Work required ->
Below is a block of records. Copy every line in it that contains the word "adds".

Data excerpts ->

:::

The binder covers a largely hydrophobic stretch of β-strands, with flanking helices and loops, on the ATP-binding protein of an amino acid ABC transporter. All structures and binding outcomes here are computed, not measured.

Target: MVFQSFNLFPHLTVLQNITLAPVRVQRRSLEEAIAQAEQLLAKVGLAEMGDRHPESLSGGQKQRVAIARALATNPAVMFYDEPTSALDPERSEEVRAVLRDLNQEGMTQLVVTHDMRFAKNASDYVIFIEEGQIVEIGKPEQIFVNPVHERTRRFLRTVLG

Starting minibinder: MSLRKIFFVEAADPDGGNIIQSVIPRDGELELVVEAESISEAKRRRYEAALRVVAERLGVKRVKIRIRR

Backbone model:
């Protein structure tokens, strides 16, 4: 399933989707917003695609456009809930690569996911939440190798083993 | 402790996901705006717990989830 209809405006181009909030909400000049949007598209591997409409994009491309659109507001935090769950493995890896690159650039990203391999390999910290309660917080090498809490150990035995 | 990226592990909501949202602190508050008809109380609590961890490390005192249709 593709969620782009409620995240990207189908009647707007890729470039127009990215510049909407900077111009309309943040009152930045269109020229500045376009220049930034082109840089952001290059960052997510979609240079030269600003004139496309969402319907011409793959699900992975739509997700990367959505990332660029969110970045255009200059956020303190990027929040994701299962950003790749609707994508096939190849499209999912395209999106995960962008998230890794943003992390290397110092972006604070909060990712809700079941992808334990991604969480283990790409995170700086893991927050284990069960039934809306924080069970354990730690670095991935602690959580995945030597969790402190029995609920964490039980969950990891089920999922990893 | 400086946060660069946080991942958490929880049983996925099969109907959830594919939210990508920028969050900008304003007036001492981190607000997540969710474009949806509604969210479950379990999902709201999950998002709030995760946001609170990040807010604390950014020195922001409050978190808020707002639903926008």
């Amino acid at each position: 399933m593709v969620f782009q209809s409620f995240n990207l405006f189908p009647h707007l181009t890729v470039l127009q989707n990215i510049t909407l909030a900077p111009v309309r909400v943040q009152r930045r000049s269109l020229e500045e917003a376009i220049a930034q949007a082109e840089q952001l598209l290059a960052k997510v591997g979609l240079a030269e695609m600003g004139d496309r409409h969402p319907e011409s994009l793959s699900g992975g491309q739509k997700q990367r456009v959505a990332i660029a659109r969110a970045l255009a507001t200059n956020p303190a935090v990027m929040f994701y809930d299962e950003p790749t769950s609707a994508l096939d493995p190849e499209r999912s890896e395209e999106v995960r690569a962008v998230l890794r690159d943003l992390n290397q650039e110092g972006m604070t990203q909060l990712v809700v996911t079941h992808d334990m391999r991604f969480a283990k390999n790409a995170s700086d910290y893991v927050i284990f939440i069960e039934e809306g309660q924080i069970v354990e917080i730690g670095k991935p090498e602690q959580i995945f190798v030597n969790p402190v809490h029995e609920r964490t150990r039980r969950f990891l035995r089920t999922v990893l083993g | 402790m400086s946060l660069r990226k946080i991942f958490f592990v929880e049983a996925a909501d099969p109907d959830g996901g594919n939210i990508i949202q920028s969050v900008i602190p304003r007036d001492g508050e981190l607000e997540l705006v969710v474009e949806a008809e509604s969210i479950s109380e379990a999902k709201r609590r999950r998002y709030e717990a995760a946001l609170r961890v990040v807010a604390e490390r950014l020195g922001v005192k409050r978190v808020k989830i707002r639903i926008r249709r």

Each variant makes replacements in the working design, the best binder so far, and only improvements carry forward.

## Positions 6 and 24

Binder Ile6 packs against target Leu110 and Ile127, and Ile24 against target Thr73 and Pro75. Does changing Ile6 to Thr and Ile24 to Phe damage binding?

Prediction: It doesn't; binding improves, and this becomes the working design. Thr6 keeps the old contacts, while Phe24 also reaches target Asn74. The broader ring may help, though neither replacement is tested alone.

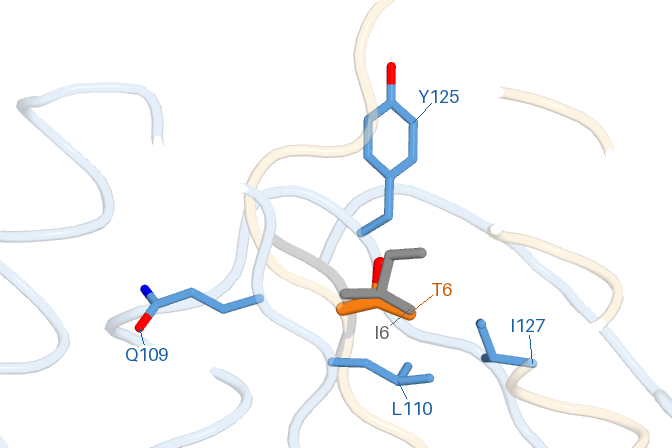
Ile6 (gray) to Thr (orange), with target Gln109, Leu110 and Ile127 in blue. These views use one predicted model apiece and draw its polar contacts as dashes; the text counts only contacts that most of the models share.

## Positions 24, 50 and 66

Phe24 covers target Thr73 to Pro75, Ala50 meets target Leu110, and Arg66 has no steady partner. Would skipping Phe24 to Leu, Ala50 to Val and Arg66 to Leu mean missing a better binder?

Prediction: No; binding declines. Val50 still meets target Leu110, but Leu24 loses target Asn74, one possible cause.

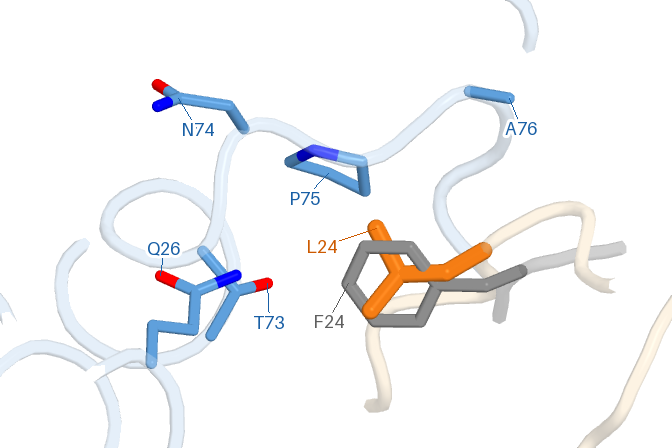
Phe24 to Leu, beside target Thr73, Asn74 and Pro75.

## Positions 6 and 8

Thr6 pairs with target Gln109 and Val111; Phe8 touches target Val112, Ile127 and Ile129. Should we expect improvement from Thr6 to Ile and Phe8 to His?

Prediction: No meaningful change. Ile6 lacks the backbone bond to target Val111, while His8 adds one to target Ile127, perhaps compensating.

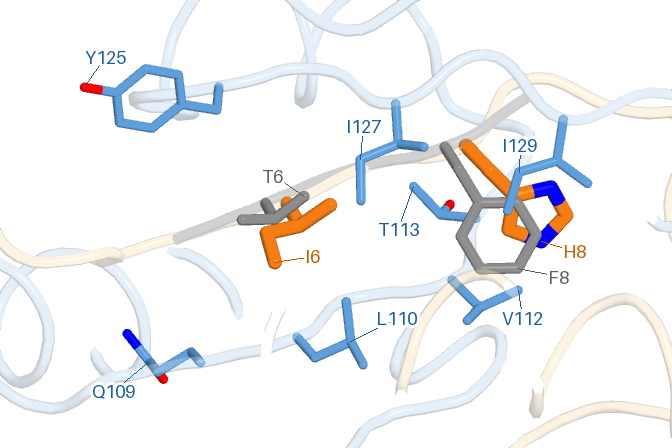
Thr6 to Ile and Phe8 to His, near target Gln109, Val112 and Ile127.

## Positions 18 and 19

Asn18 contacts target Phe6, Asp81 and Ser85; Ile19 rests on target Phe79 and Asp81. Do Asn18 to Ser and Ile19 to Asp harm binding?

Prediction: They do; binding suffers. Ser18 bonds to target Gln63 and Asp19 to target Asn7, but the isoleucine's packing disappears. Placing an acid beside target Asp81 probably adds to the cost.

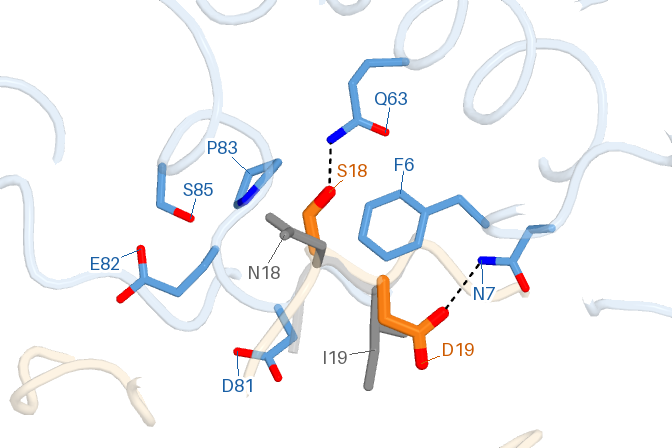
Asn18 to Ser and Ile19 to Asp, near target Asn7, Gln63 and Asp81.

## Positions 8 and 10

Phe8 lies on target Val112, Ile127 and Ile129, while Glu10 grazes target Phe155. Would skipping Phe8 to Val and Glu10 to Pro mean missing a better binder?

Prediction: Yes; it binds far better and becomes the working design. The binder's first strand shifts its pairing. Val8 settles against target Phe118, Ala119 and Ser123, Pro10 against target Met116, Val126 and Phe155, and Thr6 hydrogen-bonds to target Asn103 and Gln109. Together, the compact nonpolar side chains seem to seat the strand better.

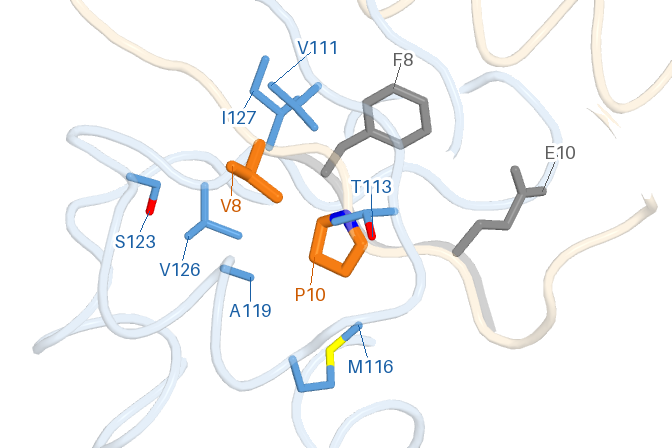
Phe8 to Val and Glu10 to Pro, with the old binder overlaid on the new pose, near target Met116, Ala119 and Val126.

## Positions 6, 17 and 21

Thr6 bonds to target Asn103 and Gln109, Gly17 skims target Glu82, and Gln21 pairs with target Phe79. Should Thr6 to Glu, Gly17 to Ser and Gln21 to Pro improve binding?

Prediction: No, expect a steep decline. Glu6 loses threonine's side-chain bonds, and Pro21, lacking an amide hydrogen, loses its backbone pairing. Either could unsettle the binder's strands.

:::

The answer ->
Prediction: No meaningful change. Ile6 lacks the backbone bond to target Val111, while His8 adds one to target Ile127, perhaps compensating.
Prediction: They do; binding suffers. Ser18 bonds to target Gln63 and Asp19 to target Asn7, but the isoleucine's packing disappears. Placing an acid beside target Asp81 probably adds to the cost.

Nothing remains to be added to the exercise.